Douglas Gooderham Ross (15 December 1883 – 24 August 1961) was a Canadian politician and businessman. Ross represented the riding of St. Paul's from 1935 to 1949. He was a member of the Conservatives, and later the Progressive Conservatives.

Ross's bête noires during his parliamentary career were Liberal Prime Minister William Lyon Mackenzie King, the Canadian Broadcasting Corporation and government bureaucracy - all of which he railed against as an MP.

He accused King of encouraging Hitler by turning down a British request in 1937 to train 25,000 airmen a year, and subsequently criticized the government for its increasing economic reliance on trade with the "unstable" United States rather than the "stable" United Kingdom.

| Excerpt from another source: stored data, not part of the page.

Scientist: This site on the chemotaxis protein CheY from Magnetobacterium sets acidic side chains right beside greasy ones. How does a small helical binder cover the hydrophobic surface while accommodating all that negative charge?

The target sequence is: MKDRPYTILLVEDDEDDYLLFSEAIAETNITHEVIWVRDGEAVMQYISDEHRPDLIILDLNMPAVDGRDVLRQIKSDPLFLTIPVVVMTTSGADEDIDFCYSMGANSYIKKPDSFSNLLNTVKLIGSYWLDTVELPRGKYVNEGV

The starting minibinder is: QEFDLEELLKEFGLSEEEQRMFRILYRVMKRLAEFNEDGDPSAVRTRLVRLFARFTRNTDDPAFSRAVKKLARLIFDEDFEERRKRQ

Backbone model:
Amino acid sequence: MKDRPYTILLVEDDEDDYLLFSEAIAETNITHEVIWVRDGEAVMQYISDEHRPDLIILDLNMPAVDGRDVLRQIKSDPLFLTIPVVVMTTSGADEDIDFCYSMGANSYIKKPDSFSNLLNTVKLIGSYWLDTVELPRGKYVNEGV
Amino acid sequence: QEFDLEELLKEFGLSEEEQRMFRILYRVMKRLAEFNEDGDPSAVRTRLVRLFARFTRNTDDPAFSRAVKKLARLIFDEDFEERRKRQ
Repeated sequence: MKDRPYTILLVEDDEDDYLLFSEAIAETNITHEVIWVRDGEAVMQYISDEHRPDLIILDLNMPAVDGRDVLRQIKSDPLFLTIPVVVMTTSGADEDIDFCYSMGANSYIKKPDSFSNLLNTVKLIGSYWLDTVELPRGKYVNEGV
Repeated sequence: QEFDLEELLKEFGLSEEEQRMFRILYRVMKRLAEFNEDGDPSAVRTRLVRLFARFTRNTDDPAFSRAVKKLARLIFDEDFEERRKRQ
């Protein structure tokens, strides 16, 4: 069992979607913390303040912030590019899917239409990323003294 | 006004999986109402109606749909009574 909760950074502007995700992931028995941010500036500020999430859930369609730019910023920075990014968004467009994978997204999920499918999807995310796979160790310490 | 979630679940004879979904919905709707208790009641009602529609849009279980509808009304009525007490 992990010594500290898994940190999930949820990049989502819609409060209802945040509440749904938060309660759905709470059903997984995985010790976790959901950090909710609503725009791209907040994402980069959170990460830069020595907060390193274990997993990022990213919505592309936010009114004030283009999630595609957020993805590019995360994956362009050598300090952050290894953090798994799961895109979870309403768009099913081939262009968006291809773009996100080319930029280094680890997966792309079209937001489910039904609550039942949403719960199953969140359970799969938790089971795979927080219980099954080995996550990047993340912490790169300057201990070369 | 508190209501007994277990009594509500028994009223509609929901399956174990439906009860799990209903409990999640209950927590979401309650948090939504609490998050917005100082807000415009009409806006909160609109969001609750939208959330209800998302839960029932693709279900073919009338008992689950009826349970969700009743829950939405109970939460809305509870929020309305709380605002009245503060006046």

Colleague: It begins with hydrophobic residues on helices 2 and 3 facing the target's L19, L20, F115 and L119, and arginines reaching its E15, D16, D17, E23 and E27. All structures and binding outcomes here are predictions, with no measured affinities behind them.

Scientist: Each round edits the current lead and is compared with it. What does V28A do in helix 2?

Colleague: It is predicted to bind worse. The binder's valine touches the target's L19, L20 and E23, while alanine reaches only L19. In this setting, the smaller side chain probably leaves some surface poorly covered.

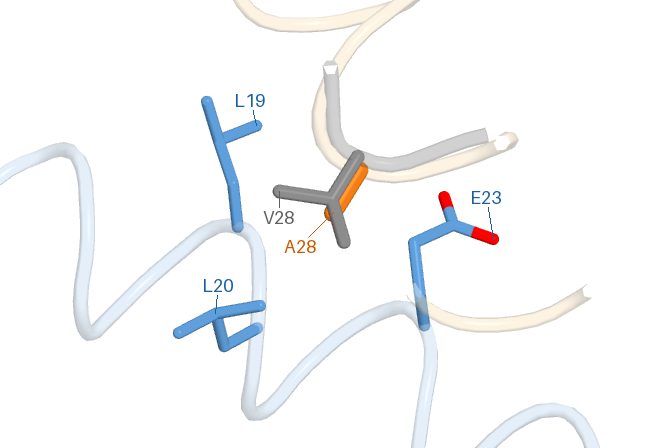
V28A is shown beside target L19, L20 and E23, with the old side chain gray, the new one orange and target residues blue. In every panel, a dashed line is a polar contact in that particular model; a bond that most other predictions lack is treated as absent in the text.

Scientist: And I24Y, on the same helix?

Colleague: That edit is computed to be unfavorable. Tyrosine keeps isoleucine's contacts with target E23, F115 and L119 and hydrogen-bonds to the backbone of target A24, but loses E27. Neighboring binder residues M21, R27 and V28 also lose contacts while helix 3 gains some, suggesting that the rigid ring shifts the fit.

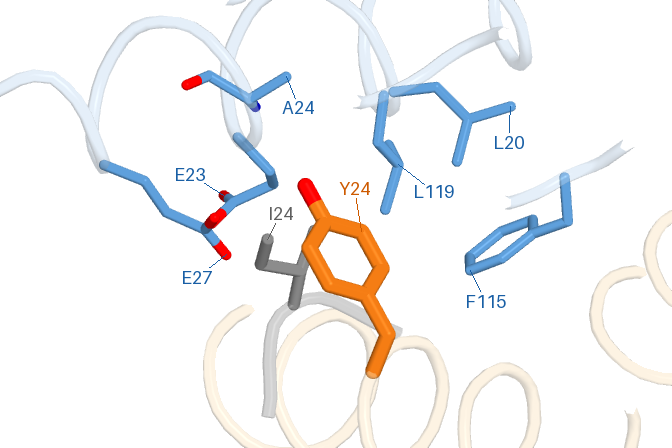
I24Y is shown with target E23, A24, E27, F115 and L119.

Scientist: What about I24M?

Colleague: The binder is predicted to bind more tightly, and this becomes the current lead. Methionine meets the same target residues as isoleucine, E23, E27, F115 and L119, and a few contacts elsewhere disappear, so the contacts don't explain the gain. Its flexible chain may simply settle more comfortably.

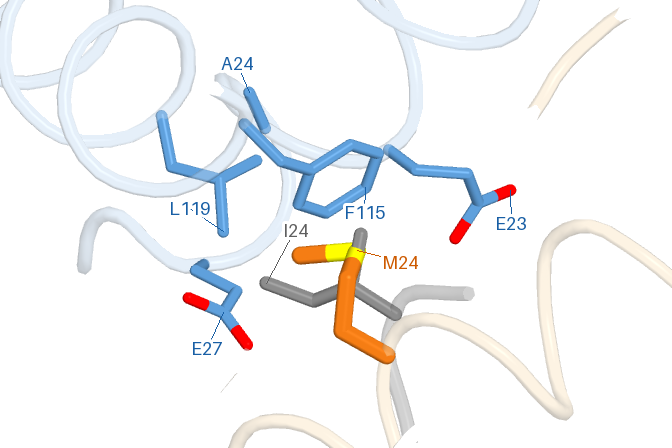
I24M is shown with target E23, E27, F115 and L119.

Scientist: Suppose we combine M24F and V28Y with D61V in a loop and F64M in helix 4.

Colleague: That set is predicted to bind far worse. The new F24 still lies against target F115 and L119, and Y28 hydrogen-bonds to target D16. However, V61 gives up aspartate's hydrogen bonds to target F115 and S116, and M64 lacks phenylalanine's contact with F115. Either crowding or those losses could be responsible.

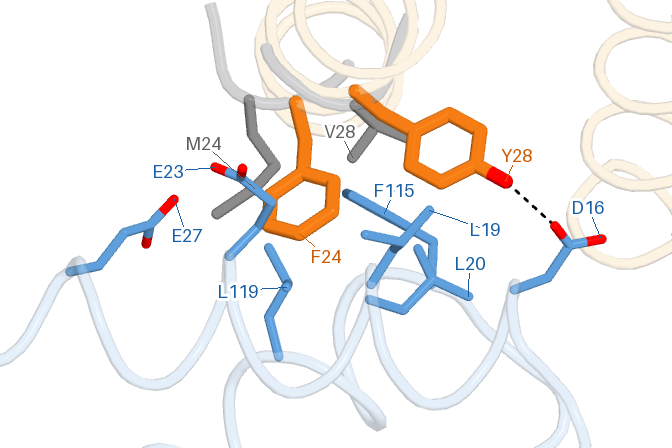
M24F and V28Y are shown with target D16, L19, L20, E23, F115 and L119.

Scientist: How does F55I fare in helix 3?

He later implied that King was responsible for the war for not having articulated a clear policy within the British Commonwealth.

Once World War II began, Ross urged the registration of all men and women in the country as a war measure in order to mobilize all Canadian resources for the war effort and to curb espionage. After the war, he advocated universal voluntary military training for high school and university students.

Ross criticized Max Ferguson's popular satirical Rawhide show as "meaningless ravings and tripe" and as an insult to the intelligence of Canadians.

In his professional life, Ross was vice-president of the Dominion of Canada General Insurance Company.